We will show how to create this model. In the subsequent tutorial, we will show how to enter observations (evidence), how to perform inference, and how to retrieve the utilities calculated for the Financial gain node.

The programs starts by reading the file, just like Tutorial 2 and Tutorial 3. We convert the identfier of the node Success to node handle, which we will use later to create an arc between Success and Gain. Two new nodes will be created by calling a createNode helper function, which is slightly modified version of the createCptNode from Tutorial 1. The difference is that we now want to create different types of nodes. Therefore, createNode has one additional input parameter, an integer which specifies the node type. Another difference is that createNode needs to be able to add utility nodes, which do not have outcomes. The function checks for the value of its outcomes input parameter and if it is null, the outcome initialization is skipped.

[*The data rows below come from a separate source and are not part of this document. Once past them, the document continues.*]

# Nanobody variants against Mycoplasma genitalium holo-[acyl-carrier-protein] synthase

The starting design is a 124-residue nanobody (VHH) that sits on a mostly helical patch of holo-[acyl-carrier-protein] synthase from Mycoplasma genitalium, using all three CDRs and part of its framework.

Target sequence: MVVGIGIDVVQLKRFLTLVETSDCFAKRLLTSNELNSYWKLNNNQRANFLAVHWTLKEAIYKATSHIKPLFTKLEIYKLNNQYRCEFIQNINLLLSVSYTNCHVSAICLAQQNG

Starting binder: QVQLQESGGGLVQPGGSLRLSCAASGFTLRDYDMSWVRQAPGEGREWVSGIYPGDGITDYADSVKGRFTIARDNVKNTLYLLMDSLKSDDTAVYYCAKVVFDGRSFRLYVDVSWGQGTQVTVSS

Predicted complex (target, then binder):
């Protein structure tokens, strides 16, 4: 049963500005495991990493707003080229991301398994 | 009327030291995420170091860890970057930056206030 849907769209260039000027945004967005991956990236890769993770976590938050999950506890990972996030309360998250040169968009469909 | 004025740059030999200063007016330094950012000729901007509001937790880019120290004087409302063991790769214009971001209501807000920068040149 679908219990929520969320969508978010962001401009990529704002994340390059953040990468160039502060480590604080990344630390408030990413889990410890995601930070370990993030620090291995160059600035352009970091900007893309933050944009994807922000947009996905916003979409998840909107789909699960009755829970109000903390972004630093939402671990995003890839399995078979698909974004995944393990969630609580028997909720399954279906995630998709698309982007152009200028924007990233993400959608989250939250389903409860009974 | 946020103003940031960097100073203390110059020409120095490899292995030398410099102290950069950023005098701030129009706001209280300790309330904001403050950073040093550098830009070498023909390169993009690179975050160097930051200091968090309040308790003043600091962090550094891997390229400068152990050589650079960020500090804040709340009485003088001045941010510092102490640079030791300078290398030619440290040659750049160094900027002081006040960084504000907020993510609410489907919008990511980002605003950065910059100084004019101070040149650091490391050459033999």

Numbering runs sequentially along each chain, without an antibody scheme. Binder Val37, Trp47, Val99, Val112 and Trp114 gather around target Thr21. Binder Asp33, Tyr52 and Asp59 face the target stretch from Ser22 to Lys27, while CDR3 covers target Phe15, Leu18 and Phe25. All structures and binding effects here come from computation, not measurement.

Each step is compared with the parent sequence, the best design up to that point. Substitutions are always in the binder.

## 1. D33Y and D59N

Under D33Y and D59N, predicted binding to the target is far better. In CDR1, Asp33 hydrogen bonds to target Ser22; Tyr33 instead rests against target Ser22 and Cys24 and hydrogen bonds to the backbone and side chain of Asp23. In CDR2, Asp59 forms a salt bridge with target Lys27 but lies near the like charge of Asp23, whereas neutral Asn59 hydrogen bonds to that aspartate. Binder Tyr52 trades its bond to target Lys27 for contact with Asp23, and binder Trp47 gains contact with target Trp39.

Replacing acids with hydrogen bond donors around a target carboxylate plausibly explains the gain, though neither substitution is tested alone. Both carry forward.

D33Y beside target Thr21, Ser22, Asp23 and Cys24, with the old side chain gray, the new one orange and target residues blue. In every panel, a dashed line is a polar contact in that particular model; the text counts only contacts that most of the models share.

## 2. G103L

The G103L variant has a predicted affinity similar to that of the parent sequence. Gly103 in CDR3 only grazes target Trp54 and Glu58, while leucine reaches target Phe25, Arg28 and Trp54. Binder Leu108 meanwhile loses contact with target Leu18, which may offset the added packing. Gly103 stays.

createNode is called to add two new nodes:

a decision node Investment , with a Network.NodeType.DECISION type identifier

an utility node Gain, with a Network.NodeType.UTILITY type identifier

With new nodes created we connect them to the rest of the model with Network.addArc. The only thing left is the initialization of the parameters for the Gain node (Invest is a decision node and decision nodes have no numeric parameters). Gain has two parents with two outcomes each and size of its definition is 2 x 2 x 1 = 4. The program therefore specifies four numbers for the utilities.

Java:

double[] gainDefinition = new double[] { 

    10000, // Utility(Invest=I, Success=S)   

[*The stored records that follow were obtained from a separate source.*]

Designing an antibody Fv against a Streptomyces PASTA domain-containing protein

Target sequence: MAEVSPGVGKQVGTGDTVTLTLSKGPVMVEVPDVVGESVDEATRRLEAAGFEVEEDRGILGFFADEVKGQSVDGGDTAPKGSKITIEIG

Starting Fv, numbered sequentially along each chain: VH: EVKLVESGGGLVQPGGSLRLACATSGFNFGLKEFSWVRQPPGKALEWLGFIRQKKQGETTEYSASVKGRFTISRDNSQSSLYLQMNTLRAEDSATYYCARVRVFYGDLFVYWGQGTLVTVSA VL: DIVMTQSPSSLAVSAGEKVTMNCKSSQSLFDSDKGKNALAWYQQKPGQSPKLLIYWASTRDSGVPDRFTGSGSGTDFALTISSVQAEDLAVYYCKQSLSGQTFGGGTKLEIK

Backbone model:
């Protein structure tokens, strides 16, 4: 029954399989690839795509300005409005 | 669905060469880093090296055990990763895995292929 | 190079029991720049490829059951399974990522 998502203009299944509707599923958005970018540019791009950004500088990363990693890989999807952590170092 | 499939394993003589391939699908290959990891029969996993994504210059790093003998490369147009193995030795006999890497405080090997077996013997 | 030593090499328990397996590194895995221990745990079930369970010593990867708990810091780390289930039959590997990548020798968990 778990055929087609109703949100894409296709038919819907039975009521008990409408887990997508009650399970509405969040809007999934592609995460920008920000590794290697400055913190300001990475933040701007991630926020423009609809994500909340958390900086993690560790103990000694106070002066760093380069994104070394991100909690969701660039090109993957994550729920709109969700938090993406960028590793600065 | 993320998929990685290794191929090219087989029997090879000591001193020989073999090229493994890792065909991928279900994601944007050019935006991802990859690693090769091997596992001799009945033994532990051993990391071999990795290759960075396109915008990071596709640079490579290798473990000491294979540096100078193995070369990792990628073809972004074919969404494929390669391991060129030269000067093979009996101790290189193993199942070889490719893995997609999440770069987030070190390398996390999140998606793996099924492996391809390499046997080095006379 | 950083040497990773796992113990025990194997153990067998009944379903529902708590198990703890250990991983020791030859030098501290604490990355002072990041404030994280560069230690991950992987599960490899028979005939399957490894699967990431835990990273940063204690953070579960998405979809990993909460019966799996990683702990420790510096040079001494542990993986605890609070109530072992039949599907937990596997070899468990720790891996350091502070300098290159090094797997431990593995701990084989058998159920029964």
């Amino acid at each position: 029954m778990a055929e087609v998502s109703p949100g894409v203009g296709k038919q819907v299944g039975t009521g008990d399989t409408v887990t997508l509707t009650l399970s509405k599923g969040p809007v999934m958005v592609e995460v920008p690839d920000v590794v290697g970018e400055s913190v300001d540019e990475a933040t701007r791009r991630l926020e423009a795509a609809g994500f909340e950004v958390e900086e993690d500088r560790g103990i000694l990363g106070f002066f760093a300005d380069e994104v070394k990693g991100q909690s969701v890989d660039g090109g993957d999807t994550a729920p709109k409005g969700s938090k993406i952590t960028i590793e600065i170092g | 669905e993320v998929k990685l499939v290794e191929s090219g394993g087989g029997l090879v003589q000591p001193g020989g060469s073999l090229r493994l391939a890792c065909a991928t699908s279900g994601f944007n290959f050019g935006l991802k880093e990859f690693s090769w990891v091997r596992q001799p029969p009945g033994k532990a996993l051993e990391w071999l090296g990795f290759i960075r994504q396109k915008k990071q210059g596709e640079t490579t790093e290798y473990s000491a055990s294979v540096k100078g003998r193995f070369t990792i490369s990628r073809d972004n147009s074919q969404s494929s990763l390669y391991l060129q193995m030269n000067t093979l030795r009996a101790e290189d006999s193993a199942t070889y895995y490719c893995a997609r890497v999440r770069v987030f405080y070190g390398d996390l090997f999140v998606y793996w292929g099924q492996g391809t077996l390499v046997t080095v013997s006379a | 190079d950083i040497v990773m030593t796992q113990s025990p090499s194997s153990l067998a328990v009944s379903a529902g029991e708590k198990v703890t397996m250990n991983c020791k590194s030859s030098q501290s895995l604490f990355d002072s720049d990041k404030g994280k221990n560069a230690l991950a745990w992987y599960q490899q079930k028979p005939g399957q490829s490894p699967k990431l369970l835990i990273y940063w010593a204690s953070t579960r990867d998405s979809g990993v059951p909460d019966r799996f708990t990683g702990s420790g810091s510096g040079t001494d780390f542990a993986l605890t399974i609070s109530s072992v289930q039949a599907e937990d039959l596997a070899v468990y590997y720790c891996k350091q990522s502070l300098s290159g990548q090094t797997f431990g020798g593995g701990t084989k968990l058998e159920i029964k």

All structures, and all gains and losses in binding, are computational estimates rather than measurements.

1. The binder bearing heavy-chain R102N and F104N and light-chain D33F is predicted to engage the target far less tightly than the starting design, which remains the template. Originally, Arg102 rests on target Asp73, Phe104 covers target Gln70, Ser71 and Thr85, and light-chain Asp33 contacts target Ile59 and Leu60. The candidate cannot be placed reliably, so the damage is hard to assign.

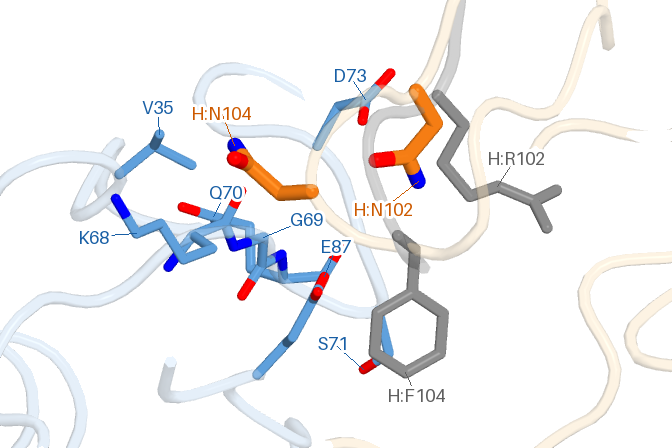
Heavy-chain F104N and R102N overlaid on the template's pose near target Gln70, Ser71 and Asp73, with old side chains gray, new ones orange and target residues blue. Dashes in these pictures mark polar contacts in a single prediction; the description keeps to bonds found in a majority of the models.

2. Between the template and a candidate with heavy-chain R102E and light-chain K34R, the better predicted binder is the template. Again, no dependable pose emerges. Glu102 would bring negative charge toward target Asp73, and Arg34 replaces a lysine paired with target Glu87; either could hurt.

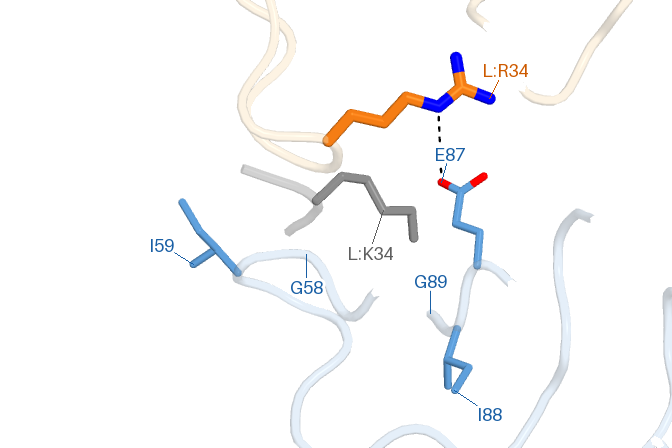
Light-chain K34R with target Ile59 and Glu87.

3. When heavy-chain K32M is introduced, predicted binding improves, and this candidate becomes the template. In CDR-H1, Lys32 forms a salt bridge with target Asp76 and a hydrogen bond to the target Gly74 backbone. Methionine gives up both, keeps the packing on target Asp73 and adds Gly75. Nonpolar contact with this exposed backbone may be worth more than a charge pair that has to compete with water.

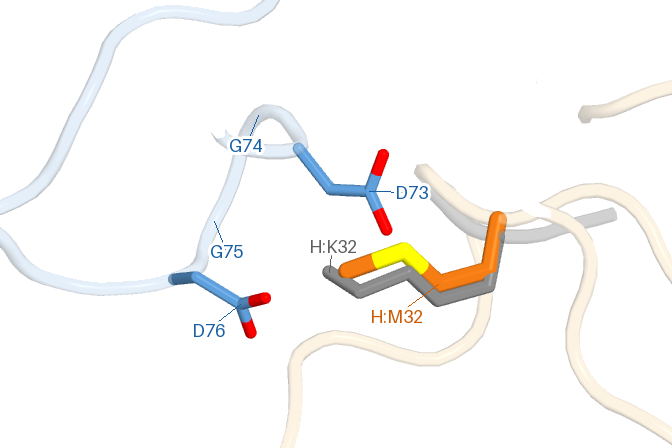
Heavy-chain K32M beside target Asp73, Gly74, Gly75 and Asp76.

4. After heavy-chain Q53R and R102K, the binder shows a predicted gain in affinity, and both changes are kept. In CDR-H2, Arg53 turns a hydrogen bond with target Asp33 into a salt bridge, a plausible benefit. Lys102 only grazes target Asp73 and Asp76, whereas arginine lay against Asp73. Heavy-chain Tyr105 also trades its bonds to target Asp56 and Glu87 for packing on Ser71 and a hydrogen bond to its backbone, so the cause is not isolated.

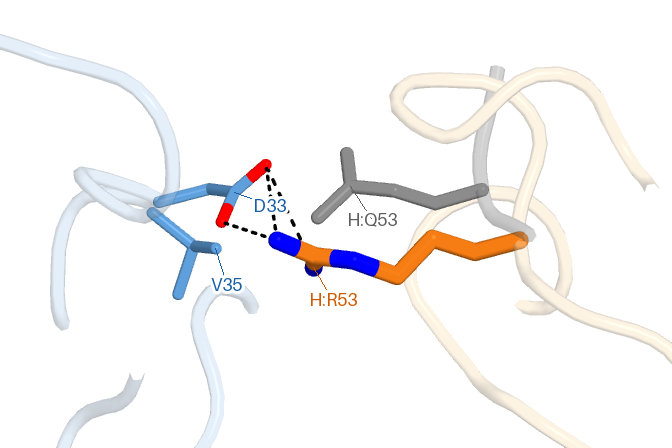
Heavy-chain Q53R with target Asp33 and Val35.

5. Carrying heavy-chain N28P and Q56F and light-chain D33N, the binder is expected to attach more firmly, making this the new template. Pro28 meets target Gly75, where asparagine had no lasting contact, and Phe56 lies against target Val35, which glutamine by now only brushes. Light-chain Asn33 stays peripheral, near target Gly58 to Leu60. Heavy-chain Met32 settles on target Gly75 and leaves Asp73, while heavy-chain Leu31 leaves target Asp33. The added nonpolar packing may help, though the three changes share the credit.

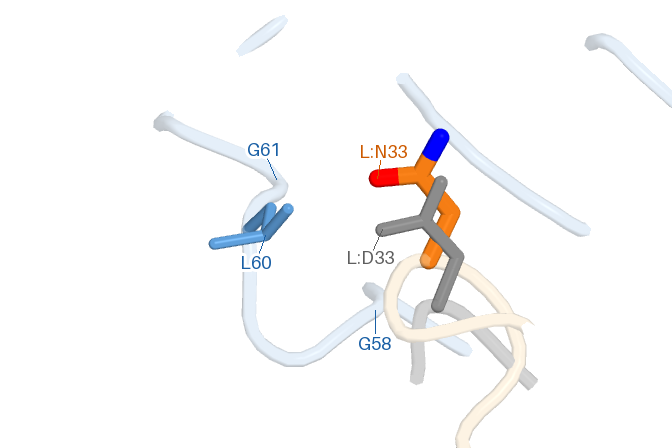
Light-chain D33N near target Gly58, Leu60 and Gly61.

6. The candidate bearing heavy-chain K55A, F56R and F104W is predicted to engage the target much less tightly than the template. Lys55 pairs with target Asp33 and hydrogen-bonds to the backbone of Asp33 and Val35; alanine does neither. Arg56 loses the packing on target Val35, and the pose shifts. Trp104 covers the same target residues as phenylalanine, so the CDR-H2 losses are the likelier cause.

    -5000, // Utility(Invest=I, Success=F)

    500,   // Utility(Invest=D, Success=S)

    500    // Utility(Invest=D, Success=F)

};

net.setNodeDefinition(g, gainDefinition);

Python:

gain_definition = [

    10000, # Utility(Invest=I, Success=S)

    -5000, # Utility(Invest=I, Success=F)

    500,   # Utility(Invest=D, Success=S)

    500    # Utility(Invest=D, Success=F)

]

net.set_node_definition(g, gain_definition)

C#:

double[] gainDefinition = new double[] 

{

    10000, // Utility(Invest=I, Success=S)   

    -5000, // Utility(Invest=I, Success=F)

    500,   // Utility(Invest=D, Success=S)

    500    // Utility(Invest=D, Success=F)

};

net.SetNodeDefinition(g, gainDefinition);

The influence diagram is now complete, so we can write its contents to the file and exit the function. Tutorial 5 will load the file and perform the inference.